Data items
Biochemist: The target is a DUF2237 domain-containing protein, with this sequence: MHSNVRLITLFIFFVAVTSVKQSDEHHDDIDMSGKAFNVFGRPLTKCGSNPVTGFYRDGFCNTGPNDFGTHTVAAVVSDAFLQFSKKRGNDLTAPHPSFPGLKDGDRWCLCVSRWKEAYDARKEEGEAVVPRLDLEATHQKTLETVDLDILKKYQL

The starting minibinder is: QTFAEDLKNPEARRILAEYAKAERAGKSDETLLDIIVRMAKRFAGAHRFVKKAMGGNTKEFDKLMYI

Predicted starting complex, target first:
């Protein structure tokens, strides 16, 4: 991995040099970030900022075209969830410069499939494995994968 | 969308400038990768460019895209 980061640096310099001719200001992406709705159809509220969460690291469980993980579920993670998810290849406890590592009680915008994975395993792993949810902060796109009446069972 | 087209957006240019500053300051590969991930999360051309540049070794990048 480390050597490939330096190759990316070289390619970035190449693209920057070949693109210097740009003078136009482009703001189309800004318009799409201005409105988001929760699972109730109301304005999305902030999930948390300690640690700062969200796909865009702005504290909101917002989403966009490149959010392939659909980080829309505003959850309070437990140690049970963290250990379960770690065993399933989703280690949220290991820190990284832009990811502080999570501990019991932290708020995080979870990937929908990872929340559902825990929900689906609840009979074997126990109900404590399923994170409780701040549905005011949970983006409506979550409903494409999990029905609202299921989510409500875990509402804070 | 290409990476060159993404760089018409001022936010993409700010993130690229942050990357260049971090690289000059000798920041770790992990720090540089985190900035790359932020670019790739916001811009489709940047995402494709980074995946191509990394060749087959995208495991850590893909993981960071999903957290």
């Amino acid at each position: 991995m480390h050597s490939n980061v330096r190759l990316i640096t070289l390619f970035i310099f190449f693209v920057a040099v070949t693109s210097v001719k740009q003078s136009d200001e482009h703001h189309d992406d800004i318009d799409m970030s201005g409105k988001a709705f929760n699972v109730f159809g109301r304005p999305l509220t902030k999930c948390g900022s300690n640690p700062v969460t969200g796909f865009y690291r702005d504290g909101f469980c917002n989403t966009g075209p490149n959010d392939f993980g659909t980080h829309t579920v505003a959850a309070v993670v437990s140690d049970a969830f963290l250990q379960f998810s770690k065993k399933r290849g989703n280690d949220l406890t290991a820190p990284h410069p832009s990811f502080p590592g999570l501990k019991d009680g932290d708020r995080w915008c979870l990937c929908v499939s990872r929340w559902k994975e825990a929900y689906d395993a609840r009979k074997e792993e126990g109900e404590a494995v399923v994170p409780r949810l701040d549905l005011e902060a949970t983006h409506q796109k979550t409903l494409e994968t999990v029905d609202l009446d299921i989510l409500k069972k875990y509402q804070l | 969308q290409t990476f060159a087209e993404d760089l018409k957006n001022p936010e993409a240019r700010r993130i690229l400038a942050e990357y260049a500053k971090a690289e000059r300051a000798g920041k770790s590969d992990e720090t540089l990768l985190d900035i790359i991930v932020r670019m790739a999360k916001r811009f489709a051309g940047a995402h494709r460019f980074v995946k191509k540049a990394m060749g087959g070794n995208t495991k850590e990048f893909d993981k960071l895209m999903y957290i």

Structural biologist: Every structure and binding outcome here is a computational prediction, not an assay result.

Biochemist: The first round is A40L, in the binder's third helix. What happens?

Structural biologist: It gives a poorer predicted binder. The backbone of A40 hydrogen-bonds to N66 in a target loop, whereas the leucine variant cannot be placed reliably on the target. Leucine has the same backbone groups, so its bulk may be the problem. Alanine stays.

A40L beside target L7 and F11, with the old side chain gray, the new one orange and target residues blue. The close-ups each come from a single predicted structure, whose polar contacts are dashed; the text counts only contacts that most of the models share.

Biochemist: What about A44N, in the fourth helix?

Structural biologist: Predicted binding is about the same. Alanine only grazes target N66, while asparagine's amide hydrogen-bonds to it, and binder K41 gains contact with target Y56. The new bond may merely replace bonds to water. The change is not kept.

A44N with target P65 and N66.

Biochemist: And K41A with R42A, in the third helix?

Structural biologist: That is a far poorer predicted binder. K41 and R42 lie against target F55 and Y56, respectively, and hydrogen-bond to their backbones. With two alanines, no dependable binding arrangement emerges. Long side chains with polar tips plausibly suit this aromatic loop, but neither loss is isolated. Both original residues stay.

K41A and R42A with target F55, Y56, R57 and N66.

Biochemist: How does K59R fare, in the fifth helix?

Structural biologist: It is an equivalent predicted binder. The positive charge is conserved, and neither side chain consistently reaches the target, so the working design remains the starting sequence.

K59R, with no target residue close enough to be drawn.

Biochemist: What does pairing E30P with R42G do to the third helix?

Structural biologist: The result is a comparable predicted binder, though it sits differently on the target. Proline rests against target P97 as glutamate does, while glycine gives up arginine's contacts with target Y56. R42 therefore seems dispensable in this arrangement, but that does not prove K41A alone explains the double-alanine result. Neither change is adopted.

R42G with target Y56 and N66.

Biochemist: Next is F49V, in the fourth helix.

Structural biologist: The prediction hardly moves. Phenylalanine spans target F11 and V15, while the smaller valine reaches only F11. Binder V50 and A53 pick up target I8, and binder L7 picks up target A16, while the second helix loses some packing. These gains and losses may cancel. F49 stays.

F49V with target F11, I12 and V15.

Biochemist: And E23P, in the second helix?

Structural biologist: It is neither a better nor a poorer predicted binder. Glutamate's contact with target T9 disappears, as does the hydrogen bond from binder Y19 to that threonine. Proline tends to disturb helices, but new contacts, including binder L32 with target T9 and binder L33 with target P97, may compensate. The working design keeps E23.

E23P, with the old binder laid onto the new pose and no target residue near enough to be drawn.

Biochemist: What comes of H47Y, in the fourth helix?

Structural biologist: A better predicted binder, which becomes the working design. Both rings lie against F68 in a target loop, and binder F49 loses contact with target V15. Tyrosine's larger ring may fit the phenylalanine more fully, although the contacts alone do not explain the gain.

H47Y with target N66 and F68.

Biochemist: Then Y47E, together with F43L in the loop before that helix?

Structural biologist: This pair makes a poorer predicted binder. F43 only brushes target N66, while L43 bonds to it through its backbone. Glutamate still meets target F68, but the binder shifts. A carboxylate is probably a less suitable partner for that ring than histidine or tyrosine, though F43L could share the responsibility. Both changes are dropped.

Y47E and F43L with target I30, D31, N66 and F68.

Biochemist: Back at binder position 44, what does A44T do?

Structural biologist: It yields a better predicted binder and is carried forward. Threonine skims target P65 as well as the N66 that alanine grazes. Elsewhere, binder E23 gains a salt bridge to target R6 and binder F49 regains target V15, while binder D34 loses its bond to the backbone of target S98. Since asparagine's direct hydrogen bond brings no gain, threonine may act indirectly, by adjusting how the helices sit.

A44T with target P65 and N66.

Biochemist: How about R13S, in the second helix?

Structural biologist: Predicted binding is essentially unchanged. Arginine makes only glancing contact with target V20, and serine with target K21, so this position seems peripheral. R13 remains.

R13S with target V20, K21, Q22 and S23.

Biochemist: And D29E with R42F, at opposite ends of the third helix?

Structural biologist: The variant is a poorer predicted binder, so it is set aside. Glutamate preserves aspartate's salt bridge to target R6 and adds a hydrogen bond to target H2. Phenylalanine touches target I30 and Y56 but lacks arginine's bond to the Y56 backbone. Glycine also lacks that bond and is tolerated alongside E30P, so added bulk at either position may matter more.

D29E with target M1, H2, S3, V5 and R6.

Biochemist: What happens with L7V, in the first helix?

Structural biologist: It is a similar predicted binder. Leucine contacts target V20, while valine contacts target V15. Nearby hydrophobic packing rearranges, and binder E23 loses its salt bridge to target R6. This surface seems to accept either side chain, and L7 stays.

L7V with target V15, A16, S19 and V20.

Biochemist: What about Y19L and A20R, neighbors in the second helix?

Task objective - Wherever a line above contains the string "happens", copy that line.

Expected answer -
Biochemist: The first round is A40L, in the binder's third helix. What happens?
Biochemist: What happens with L7V, in the first helix?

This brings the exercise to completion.